Abidalkareem Ali J, Abd Moaed A, Ibrahim Ali K, Zhuang Hanqi, Altaher Ali Salem, Muhamed Ali Ali
Annu Int Conf IEEE Eng Med Biol Soc. 2020 Jul;2020:1404-1407. doi: 10.1109/EMBC44109.2020.9175606.
Diabetic retinopathy (DR) is a progressive eye disease that affects a large portion of working-age adults. DR, which may progress to an irreversible state that causes blindness, can be diagnosed with a comprehensive dilated eye exam. With the eye dilated, the Doctor takes pictures of the inside of the eye via a medical procedure called Fluorescein Angiography, in which a dye is injected into the bloodstream. The dye highlights the blood vessels in the back of the eye so they can be photographed. In addition, the Doctor may request an Optical Coherence Tomography (OCT) exam, by which cross-sectional photos of the retina are produced to measure the thickness of the retina. Early prognostication is vital in treating the disease and preventing it from progressing into advanced irreversible stages. Skilled medical personnel and necessary medical facilities are required to detect DR in its five major stages. In this paper, we propose a diagnostic tool to detect Diabetic retinopathy from fundus images by using an ensemble of multi-inception CNN networks. Our inception block consists of three Convolutional layers with kernel sizes of 3x3, 5x5, and 1x1 that are concatenated deeply and forwarded to the max-pooling layer. We experimentally compare our proposed method with two pre-trained models: VGG16 and GoogleNets. The experiment results show that the proposed method can achieve an accuracy of 93.2% by an ensemble of 10 random networks, compared to 81% obtained with transfer learning based on VGG19.

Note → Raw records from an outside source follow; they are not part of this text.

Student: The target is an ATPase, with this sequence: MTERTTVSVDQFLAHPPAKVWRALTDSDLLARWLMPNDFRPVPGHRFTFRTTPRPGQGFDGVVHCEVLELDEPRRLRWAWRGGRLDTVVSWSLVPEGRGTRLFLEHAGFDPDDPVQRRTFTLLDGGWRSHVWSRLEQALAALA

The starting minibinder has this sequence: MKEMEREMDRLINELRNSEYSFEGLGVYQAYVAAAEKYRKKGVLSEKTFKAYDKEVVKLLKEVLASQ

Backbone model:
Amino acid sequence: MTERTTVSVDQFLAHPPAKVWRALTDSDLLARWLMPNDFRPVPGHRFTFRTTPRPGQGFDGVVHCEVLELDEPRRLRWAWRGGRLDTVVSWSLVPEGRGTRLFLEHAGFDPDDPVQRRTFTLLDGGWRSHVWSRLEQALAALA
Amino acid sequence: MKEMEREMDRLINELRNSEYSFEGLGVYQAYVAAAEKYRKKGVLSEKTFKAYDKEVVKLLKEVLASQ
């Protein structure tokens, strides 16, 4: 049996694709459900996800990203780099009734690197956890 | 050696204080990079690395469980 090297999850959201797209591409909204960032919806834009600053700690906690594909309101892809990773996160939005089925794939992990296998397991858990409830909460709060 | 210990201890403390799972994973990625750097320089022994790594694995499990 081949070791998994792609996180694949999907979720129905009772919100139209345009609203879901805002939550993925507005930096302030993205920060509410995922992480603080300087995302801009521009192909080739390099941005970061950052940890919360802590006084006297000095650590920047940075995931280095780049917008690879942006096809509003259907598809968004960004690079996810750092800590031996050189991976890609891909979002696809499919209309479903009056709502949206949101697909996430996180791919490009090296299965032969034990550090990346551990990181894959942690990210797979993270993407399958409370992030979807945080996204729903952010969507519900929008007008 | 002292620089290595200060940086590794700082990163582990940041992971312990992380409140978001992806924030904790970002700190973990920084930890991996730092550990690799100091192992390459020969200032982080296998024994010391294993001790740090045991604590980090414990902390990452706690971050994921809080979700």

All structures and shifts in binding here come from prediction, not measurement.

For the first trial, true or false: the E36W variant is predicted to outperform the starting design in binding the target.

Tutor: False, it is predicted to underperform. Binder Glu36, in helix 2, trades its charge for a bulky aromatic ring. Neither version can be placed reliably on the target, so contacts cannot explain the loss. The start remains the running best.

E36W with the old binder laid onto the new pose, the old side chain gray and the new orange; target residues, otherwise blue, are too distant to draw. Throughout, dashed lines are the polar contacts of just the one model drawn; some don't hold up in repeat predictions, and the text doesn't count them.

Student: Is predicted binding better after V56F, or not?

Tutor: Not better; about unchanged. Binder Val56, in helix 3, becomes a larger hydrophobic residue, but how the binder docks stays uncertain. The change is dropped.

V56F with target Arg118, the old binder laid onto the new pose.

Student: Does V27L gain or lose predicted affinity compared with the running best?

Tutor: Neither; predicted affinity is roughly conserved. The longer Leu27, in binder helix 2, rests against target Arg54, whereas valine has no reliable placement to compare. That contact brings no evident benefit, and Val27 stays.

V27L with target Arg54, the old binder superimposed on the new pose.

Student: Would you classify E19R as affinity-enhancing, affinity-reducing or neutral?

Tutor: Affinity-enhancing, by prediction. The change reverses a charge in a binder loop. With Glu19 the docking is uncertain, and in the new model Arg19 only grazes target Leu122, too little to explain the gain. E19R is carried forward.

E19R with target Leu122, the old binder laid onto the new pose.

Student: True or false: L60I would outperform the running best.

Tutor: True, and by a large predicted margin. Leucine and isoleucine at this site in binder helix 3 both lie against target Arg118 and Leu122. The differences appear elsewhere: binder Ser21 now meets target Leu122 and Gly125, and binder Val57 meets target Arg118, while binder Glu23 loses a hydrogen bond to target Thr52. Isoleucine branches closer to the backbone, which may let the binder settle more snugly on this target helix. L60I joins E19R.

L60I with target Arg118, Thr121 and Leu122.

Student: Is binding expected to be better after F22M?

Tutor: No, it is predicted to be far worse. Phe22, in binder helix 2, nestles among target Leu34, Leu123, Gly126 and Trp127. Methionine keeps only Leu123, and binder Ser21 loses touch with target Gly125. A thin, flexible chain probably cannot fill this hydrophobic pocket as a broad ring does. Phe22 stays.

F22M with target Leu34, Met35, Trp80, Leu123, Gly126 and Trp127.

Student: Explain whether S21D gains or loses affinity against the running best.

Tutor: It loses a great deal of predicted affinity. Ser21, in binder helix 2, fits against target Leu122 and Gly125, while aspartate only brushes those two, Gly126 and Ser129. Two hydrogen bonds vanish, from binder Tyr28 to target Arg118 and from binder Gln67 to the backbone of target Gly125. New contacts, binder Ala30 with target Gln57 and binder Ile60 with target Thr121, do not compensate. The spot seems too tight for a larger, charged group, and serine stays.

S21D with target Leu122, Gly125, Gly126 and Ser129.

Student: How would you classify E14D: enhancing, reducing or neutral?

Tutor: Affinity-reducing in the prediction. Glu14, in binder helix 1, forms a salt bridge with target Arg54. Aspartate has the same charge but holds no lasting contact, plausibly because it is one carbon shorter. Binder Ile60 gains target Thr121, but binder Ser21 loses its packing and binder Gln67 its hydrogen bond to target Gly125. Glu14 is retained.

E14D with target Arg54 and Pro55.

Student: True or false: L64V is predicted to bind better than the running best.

糖尿病性视网膜病变(DR)是一种渐进性眼病,影响着很大一部分工作年龄的成年人。DR可能会发展到导致失明的不可逆状态,可通过全面的散瞳眼部检查进行诊断。在眼睛散瞳后,医生通过一种称为荧光素血管造影的医疗程序拍摄眼睛内部的照片,该程序是将一种染料注入血液中。这种染料会突出眼睛后部的血管,以便对其进行拍照。此外,医生可能会要求进行光学相干断层扫描(OCT)检查,通过该检查可以生成视网膜的横截面照片以测量视网膜的厚度。早期预后对于治疗该疾病并防止其发展到晚期不可逆阶段至关重要。检测DR的五个主要阶段需要熟练的医务人员和必要的医疗设施。在本文中,我们提出了一种通过使用多 inception CNN 网络的集成来从眼底图像中检测糖尿病性视网膜病变的诊断工具。我们的 inception 模块由三个卷积层组成,内核大小分别为 3x3、5x5 和 1x1,它们深度连接并转发到最大池化层。我们通过实验将我们提出的方法与两个预训练模型:VGG16 和 GoogleNets 进行了比较。实验结果表明,与基于 VGG19 的迁移学习所获得的 81% 的准确率相比,我们提出的方法通过 10 个随机网络的集成可以达到 93.2% 的准确率。